In previous Picture of the Day articles, there have been many discussions about formations cut in stone or puffed-out in clouds of ionized gas that are not easily explained by conventional theories. Two such figures are shown at the top of the page. One is said to be a volcano erupting on the surface of Jupiter’s active moon Io. The other is a massive flaring eruption from the Sun. How do both events relate to one another when they occur in such disparate environments?

Every world in the solar system is a charged body orbiting in a plasma. There are many ways in which plasma interacts with dust or atmospheric gasses no matter how hot or cold they are. Spacecraft sent to other planets, as well as satellites orbiting our own planet, have detected auroras, lightning, tornadoes and dust devils. Volcanoes on Earth have been found to “spit lightning” from their vents. Global dust storms on Mars are shown to be fed by thousands of sky-high funnels. Farther into the Solar System remote instruments are finding radio noise, electrified comets, spokes in Saturn’s rings and many other modes of electrical activity.

When plasma moves through a dust or gas, it tends to ionize the material and cause electric current to flow. As was demonstrated by Faraday more than a century ago, when electricity pushes through any substance a magnetic field is created. One aspect of magnetism in electrified plasma is that it creates what are sometimes called “plasma ropes”. The magnetic field surrounds the plasma, confining it into a coherent system known as a Birkeland current.

Birkeland currents are twisted current filament pairs that transport charge great distances through space following the ambient magnetic field in “force-free” mode.

The Sun’s energy moves through the solar system in Birkeland currents for billions of miles as the solar wind – a name that is, unfortunately, inadequate in its strictly mechanical definition. In reality, there is a storm of ions accelerating out of the Sun along gigantic filaments.

Electric Universe theorists insist that galactic evolution can also be explained in terms of large-scale plasma discharges that form spirals of coherent filaments. Why stars in galaxies tend to coalesce in long arcs like bright beads on a line is one of a hundred mysteries that conventional cosmology must confront.
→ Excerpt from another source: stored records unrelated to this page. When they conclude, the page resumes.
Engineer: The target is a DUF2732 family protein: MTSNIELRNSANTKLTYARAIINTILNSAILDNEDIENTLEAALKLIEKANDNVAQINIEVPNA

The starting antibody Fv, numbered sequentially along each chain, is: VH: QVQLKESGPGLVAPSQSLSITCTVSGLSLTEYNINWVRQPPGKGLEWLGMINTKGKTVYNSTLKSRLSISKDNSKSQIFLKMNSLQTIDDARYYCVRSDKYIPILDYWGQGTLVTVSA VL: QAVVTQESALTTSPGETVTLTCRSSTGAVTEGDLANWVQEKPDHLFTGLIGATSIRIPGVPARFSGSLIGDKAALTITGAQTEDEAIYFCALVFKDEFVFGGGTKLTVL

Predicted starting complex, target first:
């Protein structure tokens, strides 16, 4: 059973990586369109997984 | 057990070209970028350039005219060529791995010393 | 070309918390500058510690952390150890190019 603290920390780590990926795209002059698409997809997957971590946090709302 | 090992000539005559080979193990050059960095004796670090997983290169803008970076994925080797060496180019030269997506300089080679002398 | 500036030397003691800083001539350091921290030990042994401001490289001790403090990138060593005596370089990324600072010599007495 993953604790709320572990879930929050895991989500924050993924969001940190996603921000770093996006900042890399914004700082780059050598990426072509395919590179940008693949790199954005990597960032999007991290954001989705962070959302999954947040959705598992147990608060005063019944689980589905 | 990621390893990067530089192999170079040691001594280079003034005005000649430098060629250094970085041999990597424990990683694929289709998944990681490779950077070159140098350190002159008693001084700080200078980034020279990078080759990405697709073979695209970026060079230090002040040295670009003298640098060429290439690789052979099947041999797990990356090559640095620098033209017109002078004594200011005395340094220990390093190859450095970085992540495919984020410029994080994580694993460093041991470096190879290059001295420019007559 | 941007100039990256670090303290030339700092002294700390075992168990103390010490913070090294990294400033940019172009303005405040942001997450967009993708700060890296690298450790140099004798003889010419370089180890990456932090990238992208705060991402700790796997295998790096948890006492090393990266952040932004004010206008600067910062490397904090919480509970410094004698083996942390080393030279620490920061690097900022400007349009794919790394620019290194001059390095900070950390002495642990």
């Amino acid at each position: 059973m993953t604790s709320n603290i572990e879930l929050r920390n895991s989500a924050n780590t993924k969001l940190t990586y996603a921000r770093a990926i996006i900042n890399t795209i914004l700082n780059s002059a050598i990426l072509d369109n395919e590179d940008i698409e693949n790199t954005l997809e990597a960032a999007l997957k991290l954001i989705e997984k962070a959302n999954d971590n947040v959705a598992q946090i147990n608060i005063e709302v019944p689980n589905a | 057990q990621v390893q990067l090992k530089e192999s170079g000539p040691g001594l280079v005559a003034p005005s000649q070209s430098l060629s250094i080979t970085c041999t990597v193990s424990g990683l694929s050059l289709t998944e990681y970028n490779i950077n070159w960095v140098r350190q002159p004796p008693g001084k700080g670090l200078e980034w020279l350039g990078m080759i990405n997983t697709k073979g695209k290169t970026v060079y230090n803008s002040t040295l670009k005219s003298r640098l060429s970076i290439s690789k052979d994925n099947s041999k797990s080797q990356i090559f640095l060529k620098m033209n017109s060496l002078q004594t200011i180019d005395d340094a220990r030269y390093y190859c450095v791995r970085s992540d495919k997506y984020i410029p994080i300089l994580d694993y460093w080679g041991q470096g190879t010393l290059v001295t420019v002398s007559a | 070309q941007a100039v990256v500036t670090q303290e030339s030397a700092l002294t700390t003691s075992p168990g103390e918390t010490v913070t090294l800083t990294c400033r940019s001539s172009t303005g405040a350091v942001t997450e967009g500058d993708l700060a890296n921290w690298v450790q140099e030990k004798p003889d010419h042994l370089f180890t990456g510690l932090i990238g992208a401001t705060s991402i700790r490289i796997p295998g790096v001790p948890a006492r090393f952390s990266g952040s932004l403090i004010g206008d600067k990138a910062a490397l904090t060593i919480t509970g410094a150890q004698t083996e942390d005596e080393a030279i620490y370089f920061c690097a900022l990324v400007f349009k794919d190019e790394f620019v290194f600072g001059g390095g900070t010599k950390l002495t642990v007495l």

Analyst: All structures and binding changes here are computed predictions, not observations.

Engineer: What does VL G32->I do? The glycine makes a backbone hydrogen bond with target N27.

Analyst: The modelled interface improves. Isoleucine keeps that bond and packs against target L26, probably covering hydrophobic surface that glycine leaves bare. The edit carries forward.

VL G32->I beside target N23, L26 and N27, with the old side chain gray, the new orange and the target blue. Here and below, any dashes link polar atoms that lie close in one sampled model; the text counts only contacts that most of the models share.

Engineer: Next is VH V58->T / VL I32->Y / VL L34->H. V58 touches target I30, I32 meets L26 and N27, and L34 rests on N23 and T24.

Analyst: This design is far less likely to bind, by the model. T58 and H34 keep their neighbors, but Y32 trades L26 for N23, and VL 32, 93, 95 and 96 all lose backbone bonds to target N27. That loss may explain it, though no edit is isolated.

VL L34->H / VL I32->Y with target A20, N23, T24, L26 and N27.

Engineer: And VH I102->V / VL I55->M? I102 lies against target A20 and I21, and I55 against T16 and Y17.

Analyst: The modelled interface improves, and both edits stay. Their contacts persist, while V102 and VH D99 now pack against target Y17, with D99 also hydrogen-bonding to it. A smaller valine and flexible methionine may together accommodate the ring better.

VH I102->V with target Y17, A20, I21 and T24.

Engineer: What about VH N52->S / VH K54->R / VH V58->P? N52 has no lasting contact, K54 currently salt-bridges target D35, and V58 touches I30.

No gravity-only hypothesis can resolve the issue of star formation, in general, but the structure that has been seen within the barred spirals and the tremendous elliptical whirlpools that congregate in million-light-year clusters continues to elude explanation.

As Don Scott, author of The Electric Sky and from whom the title of this paper was stolen, wrote about the way plasma acts in the Universe:

“Plasma phenomena are scalable. Their electrical and physical properties remain the same, independent of the size of the plasma. In a laboratory plasma, of course, things happen much more quickly than on, say, galaxy scales, but the phenomena are identical — they obey the same laws of physics. In other words we can make accurate models of cosmic scale plasma behavior in the lab, and generate effects that mimic those observed in space. It has been demonstrated that plasma phenomena can be scaled to fourteen orders of magnitude. (Alfven hypothesized that they can be scaled to 28 orders or more!) Electric currents flowing in plasmas produce most of the observed astronomical phenomena that remain inexplicable if we assume gravity and magnetism to be the only forces at work.”